Focal hypoechoic or hyperechoic areas can be seen in a prostate, and these can be infection-related or tumor. Calcifications can accompany hyperplasia or tumors. Ultrasound can’t determine the exact diagnosis of these abnormalities.
Longitudinal male pelvis view
Rotate the probe to the sagittal position and move the depth beyond the prostate until the rectum is seen. Observe the area cephalad of the prostate and posterior to the bladder, where free fluid in the pelvis should be best seen. The sagittal view is better than the transverse view for identifying fluid. As noted above, the semi-upright patient position may improve fluid detection. Here is a patient with fluid in the rectovesicle space. The seminal vesicles were also seen cephalad and lateral of the prostate, but these are in the extraperitoneal space.

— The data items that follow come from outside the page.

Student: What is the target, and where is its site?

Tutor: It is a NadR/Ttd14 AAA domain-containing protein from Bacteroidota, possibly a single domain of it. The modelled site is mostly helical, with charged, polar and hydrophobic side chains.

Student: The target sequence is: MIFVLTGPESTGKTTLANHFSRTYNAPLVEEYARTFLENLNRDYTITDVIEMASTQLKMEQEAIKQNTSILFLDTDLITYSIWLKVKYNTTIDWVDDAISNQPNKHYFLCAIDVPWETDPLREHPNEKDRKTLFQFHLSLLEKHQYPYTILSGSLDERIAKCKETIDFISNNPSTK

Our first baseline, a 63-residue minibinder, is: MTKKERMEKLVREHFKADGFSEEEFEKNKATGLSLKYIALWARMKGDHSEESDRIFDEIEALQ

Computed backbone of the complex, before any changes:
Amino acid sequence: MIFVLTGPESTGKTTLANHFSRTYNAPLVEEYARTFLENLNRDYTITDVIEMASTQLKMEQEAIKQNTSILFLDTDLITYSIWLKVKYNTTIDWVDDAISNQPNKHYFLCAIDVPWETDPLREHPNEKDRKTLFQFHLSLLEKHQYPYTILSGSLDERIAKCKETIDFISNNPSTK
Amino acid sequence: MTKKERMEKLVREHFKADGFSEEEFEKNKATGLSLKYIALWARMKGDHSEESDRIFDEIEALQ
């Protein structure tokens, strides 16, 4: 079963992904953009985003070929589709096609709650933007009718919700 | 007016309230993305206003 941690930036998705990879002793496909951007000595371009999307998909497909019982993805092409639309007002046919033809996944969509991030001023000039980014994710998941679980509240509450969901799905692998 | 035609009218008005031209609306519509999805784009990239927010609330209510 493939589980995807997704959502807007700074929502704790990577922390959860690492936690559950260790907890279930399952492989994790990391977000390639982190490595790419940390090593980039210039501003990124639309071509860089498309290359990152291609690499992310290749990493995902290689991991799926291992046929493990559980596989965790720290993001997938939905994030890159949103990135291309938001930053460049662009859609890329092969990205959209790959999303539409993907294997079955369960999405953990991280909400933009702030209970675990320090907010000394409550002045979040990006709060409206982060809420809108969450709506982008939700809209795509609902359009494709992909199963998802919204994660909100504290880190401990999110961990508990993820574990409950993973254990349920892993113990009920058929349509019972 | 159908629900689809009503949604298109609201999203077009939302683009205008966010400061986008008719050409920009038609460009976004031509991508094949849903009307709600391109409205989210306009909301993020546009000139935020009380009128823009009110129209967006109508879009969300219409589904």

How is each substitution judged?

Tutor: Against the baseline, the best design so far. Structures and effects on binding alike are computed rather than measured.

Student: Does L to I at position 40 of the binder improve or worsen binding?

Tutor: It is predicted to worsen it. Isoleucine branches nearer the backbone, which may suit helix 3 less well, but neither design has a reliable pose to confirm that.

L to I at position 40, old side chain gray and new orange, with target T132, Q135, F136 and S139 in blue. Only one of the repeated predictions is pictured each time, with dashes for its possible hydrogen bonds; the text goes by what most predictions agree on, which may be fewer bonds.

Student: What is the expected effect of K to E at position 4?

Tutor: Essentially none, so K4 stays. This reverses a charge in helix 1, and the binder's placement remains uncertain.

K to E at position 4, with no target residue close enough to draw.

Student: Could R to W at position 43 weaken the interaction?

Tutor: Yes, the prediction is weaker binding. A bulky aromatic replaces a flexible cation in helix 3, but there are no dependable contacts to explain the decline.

Here is a clip from a younger man with an almost invisible prostate who had modest free fluid in the rectovesicle space.
FEMALE PELVIS
Imaging the ovaries, uterus, or vagina well requires a urine-filled bladder. Here is the relevant anatomy.
Caution: IMBUS skill and experience can never be good enough to evaluate a young woman in early pregnancy. Such a patient with pelvic complaints needs an immediate OB or ED visit. Enlarged and heterogenous uteri from fibroids are common in older women, and distinguishing benign from malignant is difficult. Formal transvaginal and transabdominal ultrasound and gynecology referral are needed in symptomatic women. Finally, enlarged and cystic ovarian structures in post-menopausal women would be suspicious findings requiring formal imaging and gynecology follow-up. Follicular cysts in menstruating women may be up to 2.5 cm in width, and these could be followed in the clinic for resolution.
Transverse view
Here is a transverse view of a nulligravida patient with a full bladder. The probe was angled cephalad through the bladder to view the uterus, which contained an IUD in the center. The patient’s right ovary is in view.

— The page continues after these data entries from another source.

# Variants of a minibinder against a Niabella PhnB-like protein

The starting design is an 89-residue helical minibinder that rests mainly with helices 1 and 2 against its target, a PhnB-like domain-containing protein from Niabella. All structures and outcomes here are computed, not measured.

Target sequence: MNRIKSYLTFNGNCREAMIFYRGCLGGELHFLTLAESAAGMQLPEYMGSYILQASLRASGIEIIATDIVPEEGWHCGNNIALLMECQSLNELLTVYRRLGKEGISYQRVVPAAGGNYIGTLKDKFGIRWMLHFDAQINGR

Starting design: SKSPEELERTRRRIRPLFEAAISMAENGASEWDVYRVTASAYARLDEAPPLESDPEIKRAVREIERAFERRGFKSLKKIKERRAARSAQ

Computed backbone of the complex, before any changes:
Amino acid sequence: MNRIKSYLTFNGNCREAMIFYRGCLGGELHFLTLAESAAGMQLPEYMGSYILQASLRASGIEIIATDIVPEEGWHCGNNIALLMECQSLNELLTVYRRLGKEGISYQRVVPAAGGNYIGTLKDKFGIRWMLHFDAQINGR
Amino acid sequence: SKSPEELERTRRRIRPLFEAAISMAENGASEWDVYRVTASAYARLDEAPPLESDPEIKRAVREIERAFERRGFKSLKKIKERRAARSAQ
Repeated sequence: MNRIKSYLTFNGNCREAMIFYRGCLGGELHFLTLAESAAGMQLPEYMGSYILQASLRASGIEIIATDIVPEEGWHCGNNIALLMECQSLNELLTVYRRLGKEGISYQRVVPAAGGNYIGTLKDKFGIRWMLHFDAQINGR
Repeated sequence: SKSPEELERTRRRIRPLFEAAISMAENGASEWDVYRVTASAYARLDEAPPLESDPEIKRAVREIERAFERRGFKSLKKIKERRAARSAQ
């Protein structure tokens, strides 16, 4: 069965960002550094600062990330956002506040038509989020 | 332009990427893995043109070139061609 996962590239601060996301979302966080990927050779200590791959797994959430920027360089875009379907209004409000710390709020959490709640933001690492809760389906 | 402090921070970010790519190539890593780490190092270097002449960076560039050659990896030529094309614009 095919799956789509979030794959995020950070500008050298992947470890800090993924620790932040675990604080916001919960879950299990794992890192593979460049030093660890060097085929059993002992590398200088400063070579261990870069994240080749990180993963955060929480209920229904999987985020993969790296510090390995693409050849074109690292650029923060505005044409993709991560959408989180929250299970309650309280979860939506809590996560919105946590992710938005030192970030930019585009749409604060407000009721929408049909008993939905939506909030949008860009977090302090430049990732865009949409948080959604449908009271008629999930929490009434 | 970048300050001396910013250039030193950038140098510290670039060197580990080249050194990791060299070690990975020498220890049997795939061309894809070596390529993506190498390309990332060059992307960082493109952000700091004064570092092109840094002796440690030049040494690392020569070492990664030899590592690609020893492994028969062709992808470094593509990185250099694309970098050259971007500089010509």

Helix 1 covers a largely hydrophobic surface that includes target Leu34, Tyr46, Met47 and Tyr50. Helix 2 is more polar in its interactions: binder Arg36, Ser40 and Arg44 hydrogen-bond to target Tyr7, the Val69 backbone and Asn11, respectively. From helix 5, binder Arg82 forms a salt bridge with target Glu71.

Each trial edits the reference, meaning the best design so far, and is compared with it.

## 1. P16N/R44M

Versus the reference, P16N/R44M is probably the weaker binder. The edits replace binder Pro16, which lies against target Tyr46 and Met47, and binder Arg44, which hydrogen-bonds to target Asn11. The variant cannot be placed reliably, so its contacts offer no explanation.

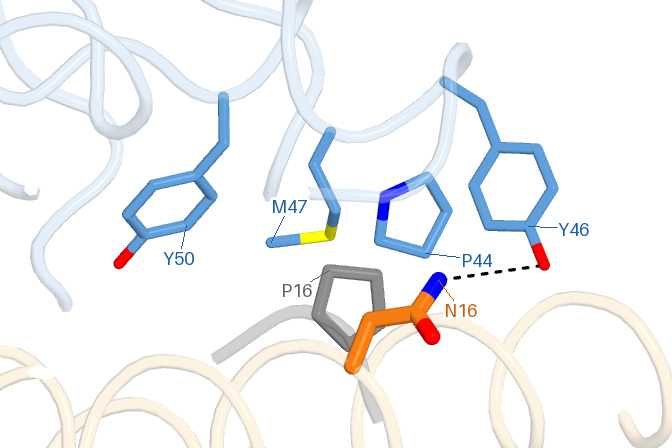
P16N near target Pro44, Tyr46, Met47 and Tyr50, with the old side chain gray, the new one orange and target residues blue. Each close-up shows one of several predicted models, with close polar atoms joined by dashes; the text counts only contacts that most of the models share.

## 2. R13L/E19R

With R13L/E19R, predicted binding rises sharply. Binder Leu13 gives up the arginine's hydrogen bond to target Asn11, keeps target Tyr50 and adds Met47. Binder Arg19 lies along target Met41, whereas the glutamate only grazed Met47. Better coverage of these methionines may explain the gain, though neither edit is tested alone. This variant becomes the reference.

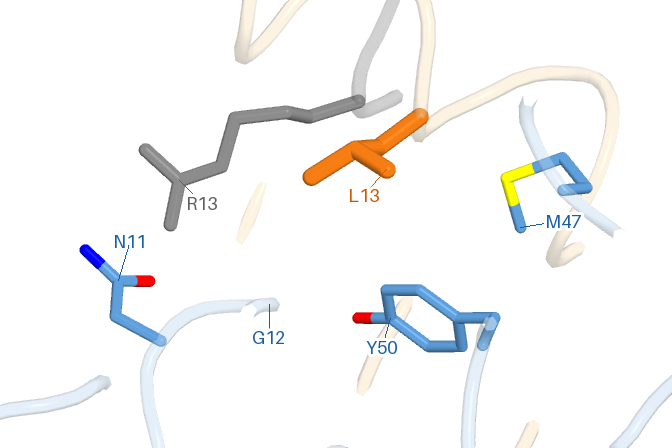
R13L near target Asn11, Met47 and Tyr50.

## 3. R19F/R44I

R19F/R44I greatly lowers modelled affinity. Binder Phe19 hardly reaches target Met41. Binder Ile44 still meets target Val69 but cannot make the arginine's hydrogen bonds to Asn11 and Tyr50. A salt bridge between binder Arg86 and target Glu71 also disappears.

Multigravida patients will have larger uteri, and a normal uterus can be more lateral than central. The ovaries are usually lateral near the iliac vessels but are not always easy to see. However, if the following image were obtained in a post-menopausal woman, there would be a cancer concern. The uterus is heterogenous and enlarged, with a 2.5 cm cyst in the right ovary.
Longitudinal view
Here is the longitudinal view of a normal multigravida, premenopausal, non-pregnant woman. The vagina is immediately posterior to the bladder on the right side of the screen. The rectum is below the vagina. The uterus is just below the bladder on the left side of the screen. The uterine stripe can be seen intermittently in the center of the uterus. The cervix is at the end of the uterine stripe.
The critical rectouterine space that might contain small amounts of intra-peritoneal fluid is shown in the following image (arrow pointing to the fluid).

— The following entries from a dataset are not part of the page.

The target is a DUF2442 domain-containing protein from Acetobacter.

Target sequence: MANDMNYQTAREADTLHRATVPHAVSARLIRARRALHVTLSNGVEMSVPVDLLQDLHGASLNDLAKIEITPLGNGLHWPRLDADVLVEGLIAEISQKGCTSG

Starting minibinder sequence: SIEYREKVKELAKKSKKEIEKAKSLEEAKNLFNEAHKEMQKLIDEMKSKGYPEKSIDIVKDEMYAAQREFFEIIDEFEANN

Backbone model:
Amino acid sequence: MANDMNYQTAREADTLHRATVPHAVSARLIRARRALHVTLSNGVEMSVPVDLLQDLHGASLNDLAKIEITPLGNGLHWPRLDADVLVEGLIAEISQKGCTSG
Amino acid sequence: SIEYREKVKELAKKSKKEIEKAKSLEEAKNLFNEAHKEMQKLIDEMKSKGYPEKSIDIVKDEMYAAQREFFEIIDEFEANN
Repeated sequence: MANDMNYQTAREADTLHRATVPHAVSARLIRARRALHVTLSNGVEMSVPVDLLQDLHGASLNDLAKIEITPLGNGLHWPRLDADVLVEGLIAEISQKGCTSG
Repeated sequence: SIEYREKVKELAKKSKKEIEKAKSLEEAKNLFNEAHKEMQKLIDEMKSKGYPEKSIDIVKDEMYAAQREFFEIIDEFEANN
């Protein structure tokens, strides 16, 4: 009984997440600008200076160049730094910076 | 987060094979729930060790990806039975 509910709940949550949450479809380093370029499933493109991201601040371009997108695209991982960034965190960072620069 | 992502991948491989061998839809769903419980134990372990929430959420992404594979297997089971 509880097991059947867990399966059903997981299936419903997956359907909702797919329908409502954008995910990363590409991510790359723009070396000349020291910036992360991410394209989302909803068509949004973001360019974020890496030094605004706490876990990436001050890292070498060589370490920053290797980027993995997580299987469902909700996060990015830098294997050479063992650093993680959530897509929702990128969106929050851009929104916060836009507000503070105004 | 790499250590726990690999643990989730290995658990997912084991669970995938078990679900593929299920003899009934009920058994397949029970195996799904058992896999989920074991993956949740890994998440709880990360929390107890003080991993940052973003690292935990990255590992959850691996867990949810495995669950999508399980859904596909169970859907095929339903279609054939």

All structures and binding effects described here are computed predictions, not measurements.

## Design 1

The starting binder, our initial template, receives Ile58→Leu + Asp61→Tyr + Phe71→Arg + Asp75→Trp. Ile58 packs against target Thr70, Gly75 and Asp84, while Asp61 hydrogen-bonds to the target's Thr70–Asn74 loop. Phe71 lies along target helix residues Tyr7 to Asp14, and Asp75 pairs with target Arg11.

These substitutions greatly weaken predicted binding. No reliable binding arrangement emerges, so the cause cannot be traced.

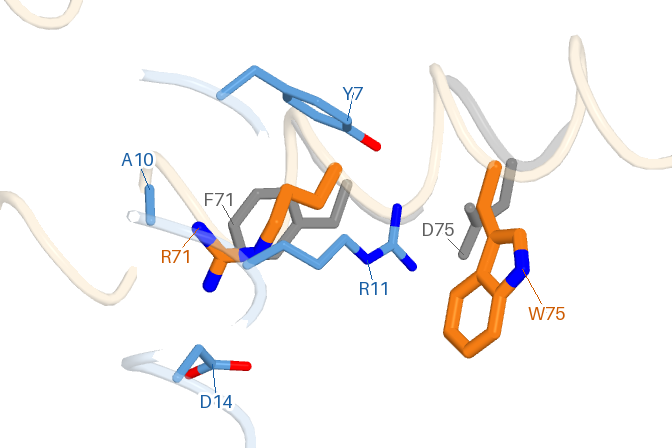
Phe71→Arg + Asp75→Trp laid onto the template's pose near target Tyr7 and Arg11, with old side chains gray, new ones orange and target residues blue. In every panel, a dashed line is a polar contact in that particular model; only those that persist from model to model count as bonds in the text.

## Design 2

By sliding transversely across the area, the ovaries can usually be seen. Here is the previous premenopausal patient with the probe moved laterally to show the normal left ovary with several small cysts. The briefly-seen tubular structure is an iliac vessel.
Next is the right ovary in the same patient, showing a dominant cyst about 2 cm long with several smaller cysts. The iliac artery and vein are anterior to the ovary. These cysts can be a normal part of the menstrual cycle and usually resolve spontaneously without symptoms. No follow-up would be needed in a premenopausal woman who was not pregnant unless there were symptoms. This same appearance in a postmenopausal woman could still be normal but would warrant short interval follow-up to see regression and not growth.